====== EXTRACTED MATERIAL ======

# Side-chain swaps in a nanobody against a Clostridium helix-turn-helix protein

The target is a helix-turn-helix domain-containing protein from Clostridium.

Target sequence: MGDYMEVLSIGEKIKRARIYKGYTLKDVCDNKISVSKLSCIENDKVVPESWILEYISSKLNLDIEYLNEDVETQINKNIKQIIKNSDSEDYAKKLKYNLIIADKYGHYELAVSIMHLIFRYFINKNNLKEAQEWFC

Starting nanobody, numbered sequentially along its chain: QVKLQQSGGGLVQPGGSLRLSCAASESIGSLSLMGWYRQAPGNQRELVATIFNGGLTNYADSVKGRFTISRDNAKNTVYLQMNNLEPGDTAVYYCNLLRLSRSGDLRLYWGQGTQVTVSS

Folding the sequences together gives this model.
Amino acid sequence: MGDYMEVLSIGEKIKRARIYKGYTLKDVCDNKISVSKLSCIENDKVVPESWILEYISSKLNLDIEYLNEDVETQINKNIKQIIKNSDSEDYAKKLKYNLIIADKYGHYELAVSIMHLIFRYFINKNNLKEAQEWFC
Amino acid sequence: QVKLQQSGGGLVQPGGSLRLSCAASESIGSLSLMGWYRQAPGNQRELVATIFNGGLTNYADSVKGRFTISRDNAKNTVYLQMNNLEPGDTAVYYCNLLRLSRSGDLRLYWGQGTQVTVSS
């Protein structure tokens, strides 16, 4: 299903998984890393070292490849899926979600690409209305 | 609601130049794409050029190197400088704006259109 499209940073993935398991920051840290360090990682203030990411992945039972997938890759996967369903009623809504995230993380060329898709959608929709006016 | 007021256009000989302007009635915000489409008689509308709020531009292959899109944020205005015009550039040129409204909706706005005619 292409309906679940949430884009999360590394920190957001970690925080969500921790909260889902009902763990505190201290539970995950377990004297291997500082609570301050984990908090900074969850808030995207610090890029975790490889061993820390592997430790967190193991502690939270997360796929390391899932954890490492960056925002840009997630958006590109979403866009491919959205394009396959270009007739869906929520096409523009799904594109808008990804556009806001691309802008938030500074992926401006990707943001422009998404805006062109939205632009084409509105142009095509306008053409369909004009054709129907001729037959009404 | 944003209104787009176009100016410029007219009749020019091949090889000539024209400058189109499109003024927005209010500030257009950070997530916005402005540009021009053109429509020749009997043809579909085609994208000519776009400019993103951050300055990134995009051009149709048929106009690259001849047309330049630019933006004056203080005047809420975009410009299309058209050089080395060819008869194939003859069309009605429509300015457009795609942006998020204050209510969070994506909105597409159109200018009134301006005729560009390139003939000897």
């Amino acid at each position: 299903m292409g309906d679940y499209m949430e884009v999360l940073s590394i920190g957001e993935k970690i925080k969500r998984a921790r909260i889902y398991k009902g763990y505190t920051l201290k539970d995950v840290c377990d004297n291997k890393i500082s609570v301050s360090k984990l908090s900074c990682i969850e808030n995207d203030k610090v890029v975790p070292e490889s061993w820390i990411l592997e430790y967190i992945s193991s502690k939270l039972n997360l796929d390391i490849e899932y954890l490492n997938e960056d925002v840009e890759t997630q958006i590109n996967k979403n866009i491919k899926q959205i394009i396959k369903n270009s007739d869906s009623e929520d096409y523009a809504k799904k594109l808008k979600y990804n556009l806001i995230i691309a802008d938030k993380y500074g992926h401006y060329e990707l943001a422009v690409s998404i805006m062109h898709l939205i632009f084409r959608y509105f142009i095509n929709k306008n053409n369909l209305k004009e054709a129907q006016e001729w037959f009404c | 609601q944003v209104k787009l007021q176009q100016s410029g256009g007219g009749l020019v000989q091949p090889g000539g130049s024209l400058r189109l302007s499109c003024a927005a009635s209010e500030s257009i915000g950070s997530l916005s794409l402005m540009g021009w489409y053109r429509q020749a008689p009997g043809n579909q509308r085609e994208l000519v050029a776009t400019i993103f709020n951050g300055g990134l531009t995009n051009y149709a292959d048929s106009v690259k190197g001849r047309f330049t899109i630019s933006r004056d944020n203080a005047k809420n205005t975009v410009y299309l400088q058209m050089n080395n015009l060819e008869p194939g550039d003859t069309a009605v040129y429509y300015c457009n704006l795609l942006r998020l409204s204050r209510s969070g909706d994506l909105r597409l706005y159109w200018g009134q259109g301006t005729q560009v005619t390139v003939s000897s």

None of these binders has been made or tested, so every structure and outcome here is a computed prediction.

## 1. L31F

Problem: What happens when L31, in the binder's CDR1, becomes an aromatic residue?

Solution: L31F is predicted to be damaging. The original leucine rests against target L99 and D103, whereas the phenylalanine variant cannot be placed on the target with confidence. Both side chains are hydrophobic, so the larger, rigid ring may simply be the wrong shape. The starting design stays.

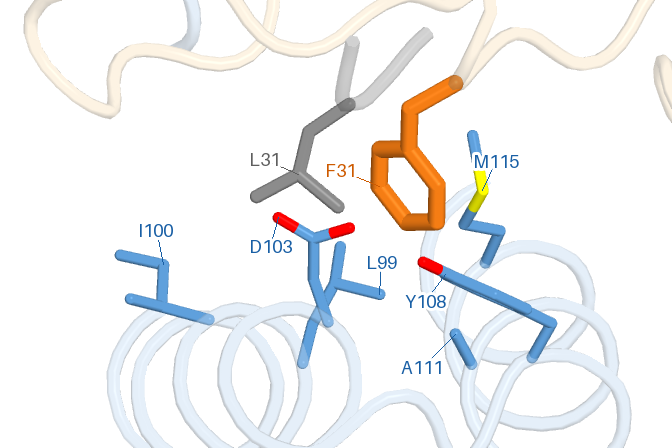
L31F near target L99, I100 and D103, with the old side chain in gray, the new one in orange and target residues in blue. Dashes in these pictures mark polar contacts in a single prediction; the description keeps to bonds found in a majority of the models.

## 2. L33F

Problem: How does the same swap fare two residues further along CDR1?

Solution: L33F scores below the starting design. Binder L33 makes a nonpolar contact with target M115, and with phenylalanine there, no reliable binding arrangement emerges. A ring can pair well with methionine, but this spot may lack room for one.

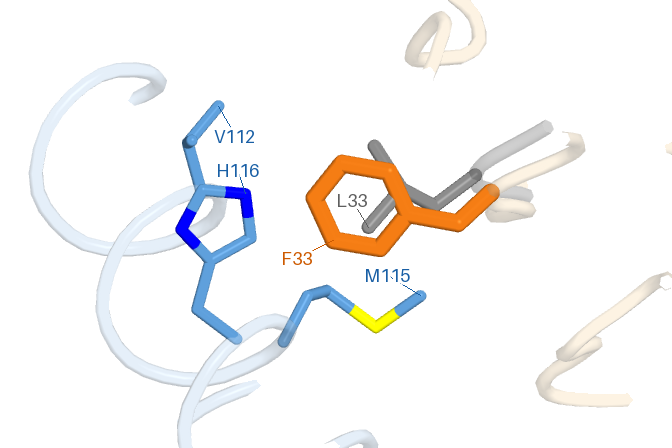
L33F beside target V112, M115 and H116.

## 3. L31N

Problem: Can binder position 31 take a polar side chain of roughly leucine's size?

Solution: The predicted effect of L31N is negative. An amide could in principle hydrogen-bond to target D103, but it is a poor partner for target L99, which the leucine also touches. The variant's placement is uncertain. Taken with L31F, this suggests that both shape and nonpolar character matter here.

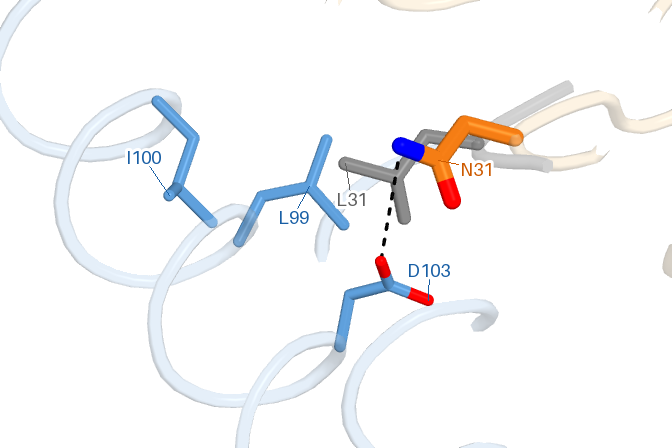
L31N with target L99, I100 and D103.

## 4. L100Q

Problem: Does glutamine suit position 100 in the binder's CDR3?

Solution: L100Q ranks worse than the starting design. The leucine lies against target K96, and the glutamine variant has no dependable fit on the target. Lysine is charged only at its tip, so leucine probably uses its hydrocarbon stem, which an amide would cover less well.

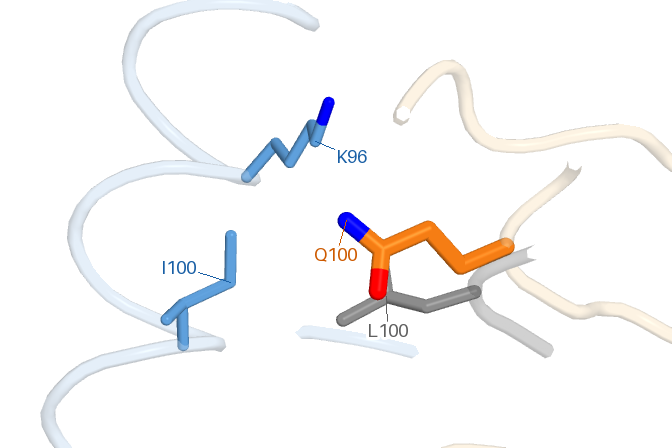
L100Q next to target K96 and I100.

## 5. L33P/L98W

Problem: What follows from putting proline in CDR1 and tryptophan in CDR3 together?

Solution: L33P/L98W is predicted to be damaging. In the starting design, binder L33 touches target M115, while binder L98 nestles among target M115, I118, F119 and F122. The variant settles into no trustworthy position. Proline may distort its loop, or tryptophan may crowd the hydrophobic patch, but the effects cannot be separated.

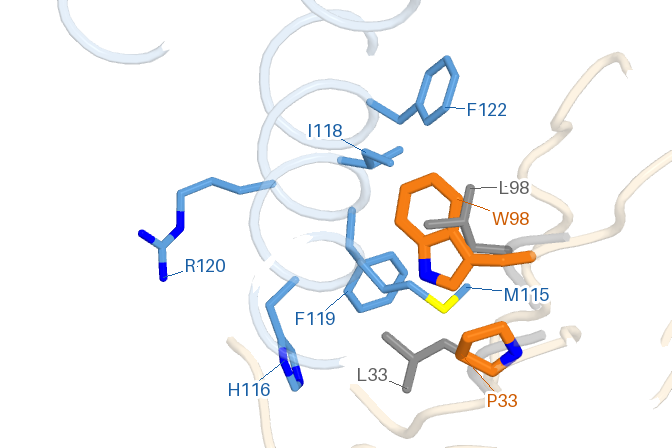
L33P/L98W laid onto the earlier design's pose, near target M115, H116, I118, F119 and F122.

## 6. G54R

======

§ **PROBLEM STATEMENT**: What you write out is the stretch of entries from the line containing "## 4. L100Q" to the line containing "Problem: What follows", word for word, with both end lines and no pictures.

§ **OUTPUT OF THE EXERCISE**:
## 4. L100Q

Problem: Does glutamine suit position 100 in the binder's CDR3?

Solution: L100Q ranks worse than the starting design. The leucine lies against target K96, and the glutamine variant has no dependable fit on the target. Lysine is charged only at its tip, so leucine probably uses its hydrocarbon stem, which an amide would cover less well.

L100Q next to target K96 and I100.

## 5. L33P/L98W

Problem: What follows from putting proline in CDR1 and tryptophan in CDR3 together?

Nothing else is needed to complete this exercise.